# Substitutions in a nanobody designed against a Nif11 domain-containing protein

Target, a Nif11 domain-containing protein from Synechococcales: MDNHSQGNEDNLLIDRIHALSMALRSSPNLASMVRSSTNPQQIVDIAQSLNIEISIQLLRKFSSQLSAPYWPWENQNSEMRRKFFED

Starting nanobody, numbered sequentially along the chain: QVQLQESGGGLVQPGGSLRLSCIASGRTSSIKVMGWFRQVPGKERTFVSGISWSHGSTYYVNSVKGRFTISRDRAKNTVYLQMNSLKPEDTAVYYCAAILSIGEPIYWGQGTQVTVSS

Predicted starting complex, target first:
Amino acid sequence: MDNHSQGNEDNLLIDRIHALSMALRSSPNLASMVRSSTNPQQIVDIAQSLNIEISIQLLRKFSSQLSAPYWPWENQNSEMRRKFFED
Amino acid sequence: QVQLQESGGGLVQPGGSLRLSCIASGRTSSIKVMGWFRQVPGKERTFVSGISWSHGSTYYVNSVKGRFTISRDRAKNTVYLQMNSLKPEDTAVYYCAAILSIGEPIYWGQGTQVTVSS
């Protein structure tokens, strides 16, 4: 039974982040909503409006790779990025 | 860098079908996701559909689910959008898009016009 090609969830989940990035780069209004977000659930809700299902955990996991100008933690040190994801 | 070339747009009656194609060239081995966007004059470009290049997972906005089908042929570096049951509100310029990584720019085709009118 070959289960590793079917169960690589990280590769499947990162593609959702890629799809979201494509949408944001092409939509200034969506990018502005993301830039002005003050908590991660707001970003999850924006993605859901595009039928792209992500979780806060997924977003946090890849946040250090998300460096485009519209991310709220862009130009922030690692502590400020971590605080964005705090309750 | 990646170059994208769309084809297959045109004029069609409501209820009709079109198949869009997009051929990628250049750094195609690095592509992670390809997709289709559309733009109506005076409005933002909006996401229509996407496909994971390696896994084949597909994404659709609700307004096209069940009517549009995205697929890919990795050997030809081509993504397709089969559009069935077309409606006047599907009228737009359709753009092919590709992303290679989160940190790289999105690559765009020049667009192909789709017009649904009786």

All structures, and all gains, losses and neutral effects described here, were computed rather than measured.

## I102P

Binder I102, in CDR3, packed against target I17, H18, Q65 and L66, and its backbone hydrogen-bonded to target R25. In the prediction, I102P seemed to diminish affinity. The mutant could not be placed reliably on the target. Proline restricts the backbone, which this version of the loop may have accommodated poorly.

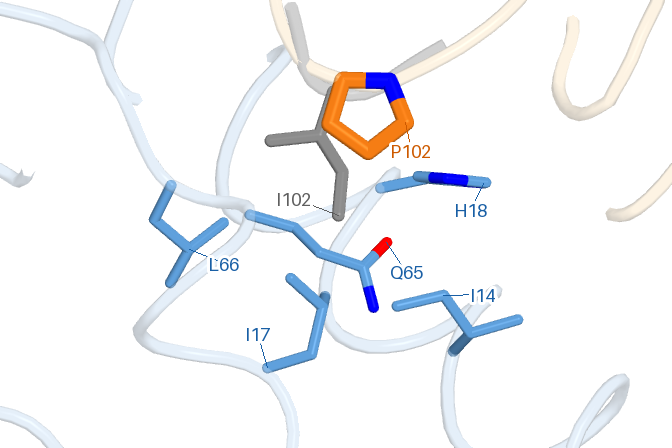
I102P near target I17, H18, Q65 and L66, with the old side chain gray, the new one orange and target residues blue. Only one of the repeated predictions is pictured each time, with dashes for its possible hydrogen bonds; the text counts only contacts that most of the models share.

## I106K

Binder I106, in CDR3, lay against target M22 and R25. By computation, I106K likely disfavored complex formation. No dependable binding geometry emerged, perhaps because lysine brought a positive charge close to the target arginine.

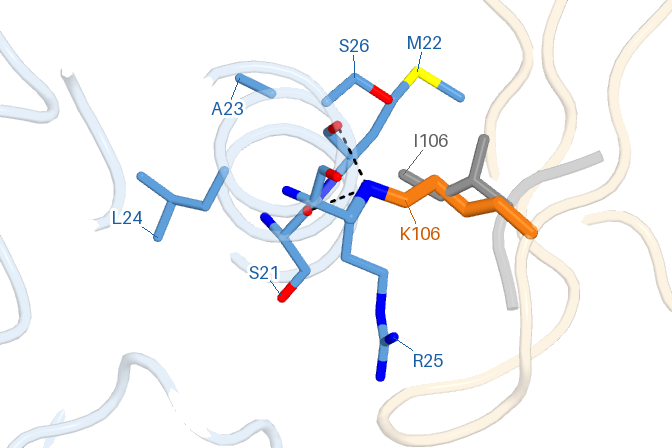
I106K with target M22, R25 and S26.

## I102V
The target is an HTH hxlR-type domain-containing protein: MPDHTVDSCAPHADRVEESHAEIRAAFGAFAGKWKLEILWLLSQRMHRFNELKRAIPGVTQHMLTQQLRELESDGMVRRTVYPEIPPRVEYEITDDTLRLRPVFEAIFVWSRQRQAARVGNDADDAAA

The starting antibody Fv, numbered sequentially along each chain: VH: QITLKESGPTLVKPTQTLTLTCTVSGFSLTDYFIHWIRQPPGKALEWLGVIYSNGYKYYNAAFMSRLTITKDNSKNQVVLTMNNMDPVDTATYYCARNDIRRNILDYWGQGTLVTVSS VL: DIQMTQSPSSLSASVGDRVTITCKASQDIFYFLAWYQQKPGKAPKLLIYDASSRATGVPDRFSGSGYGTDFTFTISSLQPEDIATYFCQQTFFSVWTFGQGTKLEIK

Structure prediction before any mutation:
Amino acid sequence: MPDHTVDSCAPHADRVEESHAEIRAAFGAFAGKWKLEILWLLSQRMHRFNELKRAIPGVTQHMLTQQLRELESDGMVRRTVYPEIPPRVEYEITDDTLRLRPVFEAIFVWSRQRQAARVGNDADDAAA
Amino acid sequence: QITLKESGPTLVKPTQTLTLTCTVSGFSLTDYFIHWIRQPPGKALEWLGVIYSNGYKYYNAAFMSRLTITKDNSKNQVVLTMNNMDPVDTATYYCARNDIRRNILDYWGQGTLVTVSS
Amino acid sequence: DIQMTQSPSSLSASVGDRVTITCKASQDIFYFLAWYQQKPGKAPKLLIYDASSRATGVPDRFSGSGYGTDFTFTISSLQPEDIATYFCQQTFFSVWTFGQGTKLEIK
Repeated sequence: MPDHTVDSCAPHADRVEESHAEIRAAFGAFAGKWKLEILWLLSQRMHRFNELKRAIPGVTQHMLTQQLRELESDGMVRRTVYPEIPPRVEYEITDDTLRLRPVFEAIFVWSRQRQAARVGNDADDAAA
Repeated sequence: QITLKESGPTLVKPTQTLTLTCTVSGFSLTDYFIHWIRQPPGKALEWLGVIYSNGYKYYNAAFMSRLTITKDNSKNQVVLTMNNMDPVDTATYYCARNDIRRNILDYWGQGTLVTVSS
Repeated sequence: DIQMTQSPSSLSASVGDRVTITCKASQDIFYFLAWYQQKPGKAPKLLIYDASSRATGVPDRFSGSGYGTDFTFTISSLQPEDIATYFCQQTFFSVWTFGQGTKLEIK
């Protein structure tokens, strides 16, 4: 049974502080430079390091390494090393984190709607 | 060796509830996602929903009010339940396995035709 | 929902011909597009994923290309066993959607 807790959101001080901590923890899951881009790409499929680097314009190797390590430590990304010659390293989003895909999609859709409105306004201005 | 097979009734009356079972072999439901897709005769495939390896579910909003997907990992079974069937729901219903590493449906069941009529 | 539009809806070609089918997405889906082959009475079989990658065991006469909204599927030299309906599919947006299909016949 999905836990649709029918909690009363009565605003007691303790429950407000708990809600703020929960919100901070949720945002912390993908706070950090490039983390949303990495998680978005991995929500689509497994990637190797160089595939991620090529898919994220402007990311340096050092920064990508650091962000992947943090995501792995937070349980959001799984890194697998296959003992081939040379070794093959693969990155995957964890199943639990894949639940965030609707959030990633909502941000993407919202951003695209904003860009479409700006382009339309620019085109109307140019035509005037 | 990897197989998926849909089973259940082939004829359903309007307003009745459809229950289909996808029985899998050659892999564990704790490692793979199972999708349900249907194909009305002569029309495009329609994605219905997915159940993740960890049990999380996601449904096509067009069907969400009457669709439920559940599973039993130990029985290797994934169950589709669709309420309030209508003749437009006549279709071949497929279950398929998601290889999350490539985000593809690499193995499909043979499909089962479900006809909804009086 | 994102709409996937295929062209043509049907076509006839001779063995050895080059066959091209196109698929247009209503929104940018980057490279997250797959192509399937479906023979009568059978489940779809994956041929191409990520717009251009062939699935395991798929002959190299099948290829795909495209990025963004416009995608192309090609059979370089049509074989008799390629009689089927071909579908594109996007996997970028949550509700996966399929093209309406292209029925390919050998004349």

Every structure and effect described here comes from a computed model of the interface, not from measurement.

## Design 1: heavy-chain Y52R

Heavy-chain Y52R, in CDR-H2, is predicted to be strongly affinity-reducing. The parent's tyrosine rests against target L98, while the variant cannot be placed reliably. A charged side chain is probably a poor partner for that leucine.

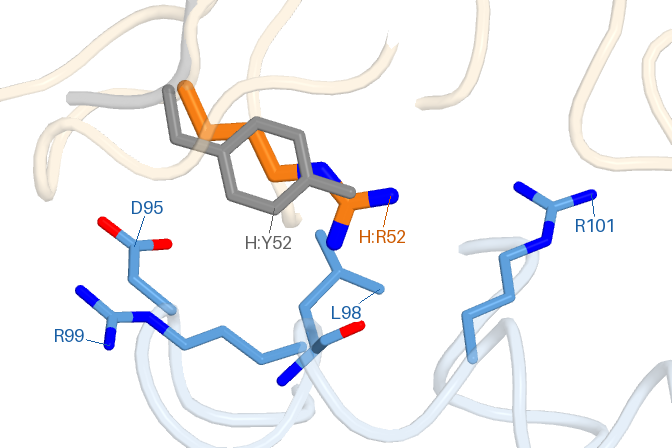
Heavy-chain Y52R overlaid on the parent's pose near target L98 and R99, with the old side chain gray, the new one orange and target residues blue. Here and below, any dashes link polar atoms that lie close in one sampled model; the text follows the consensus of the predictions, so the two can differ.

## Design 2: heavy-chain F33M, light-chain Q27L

□ □ □ □

Task requirements: Working from the entries above, find every line in which the word "described" occurs and copy it.

Final answer:
All structures, and all gains, losses and neutral effects described here, were computed rather than measured.
Every structure and effect described here comes from a computed model of the interface, not from measurement.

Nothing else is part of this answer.